So, the attack vectors I see, especially once you pull the keypad face off and are talking directly to the 4 pin plug are:
1. How does it keep track of too many bad tries? How is a single bad try recorded?
Here is one way not to do it. The obvious way is to record a bad attempt to flash after a password check, but there's a tiny window where an attacker might read your poker face and pull the plug before commit. Or a gigantic window where you never had enough voltage for flash writes to succeed at all. If I were writing the firmware, I would FIRST append a failed attempt to flash (and verify it!), then test the password, and then if we have a match we'll go back and erase that black mark. (By append, I mean don't erase a 2 and put a 3 down as the number of failed attempts, somebody's bound to split that transaction with a power outage.)
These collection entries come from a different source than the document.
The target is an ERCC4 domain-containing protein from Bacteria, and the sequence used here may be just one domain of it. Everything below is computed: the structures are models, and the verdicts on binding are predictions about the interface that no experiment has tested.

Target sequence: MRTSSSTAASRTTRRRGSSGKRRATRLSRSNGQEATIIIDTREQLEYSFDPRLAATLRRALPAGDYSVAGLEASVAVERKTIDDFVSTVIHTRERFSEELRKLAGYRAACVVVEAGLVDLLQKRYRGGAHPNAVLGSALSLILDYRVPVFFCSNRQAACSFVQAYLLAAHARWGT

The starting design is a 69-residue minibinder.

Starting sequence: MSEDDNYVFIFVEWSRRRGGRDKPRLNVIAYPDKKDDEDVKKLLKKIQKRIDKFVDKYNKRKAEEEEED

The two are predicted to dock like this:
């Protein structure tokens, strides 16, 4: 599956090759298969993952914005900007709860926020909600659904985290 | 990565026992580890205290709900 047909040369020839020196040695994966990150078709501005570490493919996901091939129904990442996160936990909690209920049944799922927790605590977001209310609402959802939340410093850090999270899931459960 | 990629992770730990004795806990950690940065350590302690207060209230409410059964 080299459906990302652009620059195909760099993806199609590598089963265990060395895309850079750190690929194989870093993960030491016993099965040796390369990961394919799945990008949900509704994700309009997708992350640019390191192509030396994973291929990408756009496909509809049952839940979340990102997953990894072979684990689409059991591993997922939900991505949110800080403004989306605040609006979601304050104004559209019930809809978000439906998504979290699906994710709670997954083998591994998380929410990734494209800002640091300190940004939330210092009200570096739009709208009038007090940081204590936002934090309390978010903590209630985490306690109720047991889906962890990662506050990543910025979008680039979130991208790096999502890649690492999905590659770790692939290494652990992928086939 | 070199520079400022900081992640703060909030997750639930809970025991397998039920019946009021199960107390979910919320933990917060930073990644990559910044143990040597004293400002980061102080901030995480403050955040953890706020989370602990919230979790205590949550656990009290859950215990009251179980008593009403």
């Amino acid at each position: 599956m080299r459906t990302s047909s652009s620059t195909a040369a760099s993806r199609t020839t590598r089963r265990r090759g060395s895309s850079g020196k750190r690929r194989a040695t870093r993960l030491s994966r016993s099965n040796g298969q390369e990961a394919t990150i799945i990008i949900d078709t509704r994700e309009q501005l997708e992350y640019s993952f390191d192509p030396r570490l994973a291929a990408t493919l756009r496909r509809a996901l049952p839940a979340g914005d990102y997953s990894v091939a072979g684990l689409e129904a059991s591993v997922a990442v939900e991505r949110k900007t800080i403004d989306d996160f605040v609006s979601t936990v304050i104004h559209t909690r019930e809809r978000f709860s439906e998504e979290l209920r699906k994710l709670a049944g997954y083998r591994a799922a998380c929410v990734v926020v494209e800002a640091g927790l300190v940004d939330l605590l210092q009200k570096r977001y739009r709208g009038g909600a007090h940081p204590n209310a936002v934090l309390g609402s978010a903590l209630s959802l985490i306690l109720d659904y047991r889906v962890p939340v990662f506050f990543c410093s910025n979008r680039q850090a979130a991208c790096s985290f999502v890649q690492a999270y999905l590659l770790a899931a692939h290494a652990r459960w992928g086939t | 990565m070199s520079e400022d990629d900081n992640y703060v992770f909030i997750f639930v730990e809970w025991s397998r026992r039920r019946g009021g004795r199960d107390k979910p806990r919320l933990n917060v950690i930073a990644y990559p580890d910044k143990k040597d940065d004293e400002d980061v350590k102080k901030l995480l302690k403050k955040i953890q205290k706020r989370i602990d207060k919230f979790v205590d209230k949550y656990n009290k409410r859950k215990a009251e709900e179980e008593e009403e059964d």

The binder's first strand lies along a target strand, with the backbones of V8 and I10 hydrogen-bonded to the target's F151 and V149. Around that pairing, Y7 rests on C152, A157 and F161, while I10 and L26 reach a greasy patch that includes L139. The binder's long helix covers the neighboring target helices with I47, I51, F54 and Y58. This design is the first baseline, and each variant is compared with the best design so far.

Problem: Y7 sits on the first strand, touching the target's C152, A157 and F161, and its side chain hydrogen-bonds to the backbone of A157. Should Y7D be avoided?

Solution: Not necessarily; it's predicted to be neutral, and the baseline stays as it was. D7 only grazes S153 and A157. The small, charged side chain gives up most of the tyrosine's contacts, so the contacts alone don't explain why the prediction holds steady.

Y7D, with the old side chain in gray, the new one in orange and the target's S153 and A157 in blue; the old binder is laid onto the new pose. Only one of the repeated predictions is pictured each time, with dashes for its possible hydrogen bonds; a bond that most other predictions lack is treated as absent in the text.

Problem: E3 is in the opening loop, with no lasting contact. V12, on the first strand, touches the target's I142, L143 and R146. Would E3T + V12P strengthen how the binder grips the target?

2. How does the 5 minute timeout work? How goes the last bad try before dropping the timeout hammer? If there's anything special about how the flash writes "uh oh, we're in lockdown mode now", we might be able to take a miss on that and get unlimited retries. If pulling power causes the controller to forget about the timeout, somebody is hankering for a firing.
3. Seriously, how well do you deal with brownouts? Flash is a fat little piggy for voltage requirements, while the processor would probably be okay running significantly leaner. Are they counting on the MCU's BOD to cover the flash chip's needs too?
4. When does the password match actually happen? Lots of folks here are saying "only once the 6th digit is entered" which I like. Some are saying that you are typing into a rolling window of 6 digits, which would give you FAR too many free swings at bat if that were true. The 7th digit you enter must be taken as a clean slate entry of the 1st digit of a new attempt.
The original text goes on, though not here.